Bills seek to expand disability protections for firefighters

Firefighters would be able to retire with two-thirds pay, tax-free for life, should they be sidelined by an illness


By Katherine Gregg
The Providence Journal

PROVIDENCE, R.I. — Bills that would open the door for local police and firefighters to retire with two-thirds pay, tax-free for life, should they be sidelined by an "illness" were scheduled for a vote by a key House committee on Wednesday that has now been cancelled.

One of the two bills is titled: "Presumption of cardiovascular disability in the line of firefighting duty."

It says: "Any firefighter, who is unable to perform their duties in the fire department because of an impairment of health caused by hypertension, stroke or heart disease, is presumed to have suffered an in-the-line-of-duty disability, as a result of the inhalation of noxious fumes or poisonous gases, physically demanding work, traumatic stress, and related factors associated with firefighting."

The only caveat: "that the person benefiting from the presumption had passed a physical examination upon entry into service, which failed to reveal any evidence of the condition." The lead sponsor: Rep. Robert Craven, D-North Kingstown.

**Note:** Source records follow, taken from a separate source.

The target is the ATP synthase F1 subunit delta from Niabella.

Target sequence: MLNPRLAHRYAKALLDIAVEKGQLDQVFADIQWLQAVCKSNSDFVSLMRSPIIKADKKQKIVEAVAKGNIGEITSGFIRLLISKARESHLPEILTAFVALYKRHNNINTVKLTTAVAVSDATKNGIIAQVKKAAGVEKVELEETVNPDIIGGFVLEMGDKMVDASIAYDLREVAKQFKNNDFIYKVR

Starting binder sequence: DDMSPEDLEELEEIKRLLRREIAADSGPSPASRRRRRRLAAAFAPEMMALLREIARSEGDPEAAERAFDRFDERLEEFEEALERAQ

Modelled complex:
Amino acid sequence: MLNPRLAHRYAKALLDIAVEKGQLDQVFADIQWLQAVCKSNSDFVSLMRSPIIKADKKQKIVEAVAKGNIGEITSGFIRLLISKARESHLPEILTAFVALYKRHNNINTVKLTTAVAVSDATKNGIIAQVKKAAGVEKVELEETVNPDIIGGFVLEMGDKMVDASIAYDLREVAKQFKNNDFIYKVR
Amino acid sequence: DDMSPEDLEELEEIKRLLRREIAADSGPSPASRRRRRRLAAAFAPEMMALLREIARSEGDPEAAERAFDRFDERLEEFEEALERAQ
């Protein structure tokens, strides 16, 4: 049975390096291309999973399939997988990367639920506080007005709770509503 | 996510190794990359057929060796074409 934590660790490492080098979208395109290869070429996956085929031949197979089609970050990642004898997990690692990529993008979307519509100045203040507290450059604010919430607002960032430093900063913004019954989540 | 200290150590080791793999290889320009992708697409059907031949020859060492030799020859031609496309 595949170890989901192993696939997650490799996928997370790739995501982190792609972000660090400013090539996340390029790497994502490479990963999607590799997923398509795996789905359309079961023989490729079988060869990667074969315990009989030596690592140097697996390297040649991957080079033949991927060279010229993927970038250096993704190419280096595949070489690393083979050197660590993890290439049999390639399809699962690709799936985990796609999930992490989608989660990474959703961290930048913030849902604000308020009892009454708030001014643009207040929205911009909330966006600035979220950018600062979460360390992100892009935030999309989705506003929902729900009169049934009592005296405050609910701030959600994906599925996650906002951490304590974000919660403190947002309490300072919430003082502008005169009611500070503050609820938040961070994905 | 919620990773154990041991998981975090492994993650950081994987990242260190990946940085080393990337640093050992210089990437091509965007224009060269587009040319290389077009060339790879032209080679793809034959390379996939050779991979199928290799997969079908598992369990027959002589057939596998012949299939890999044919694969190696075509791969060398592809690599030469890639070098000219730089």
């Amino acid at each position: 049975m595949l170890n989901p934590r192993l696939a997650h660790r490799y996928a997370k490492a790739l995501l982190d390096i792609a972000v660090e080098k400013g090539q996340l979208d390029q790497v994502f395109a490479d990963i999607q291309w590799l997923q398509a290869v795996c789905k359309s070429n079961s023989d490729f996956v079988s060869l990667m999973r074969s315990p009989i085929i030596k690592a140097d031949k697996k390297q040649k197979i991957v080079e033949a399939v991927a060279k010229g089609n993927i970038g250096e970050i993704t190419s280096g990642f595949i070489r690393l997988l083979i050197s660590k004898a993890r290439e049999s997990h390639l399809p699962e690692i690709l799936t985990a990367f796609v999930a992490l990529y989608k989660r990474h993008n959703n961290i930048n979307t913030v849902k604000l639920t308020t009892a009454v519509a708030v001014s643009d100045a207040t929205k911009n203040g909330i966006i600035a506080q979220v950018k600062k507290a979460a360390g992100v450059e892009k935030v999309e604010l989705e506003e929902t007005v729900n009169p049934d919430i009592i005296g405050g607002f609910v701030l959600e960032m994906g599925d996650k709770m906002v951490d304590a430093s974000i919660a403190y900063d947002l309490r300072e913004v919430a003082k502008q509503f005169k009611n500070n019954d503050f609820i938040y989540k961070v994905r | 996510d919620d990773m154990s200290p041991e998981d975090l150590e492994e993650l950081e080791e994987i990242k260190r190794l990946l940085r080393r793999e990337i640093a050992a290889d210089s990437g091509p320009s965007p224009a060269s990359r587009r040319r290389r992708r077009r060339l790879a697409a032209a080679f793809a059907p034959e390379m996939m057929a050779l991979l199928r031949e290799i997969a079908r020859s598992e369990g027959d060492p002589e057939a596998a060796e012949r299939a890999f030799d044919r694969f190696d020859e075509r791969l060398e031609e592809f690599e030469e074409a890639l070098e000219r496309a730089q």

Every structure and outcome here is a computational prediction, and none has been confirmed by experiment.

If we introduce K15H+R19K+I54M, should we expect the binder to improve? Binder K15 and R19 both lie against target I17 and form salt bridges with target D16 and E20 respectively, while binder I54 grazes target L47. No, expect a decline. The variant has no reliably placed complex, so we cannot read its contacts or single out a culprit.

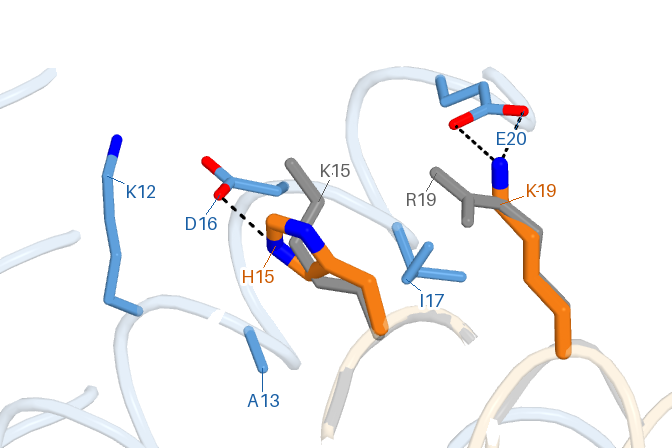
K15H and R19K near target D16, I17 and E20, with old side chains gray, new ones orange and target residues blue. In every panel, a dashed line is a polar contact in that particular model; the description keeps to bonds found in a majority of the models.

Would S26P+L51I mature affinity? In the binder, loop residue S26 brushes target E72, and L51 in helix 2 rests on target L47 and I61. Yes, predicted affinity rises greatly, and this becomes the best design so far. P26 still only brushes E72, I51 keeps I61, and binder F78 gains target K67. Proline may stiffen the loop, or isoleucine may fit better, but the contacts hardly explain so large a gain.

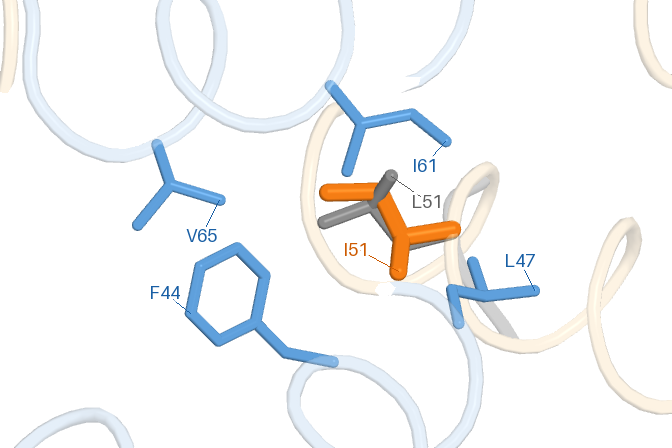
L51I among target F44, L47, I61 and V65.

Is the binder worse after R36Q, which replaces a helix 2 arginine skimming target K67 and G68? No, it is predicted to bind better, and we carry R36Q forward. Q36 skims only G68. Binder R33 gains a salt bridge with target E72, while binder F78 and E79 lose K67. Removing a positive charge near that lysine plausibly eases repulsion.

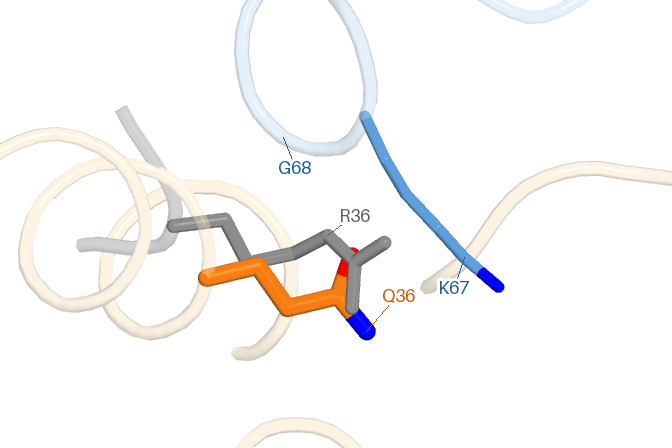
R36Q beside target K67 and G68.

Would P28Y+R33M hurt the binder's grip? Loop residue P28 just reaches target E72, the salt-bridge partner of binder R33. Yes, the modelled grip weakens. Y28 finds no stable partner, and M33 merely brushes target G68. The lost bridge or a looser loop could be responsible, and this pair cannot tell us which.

The other bill — which would apply to both police officers and firefighters — adds "illness sustained while in the performance of duty" to the definition of accidental disability. The sponsors include four past and present police officers: Rep. Joseph Almeida, D-Providence; Raymond Hull, D-Providence; Robert Jacquard, D-Cranston; and Raymond Johnston Jr., D-Pawtucket.

Proponents from the state's police and fire unions have been lobbying for versions of these disability-pension bills, year after year, for at least two decades, while the Rhode Island League of Cities and Towns fights back.

The decision to cancel Wednesday's scheduled House Labor Committee votes on the bills doesn't necessarily mean they are dead.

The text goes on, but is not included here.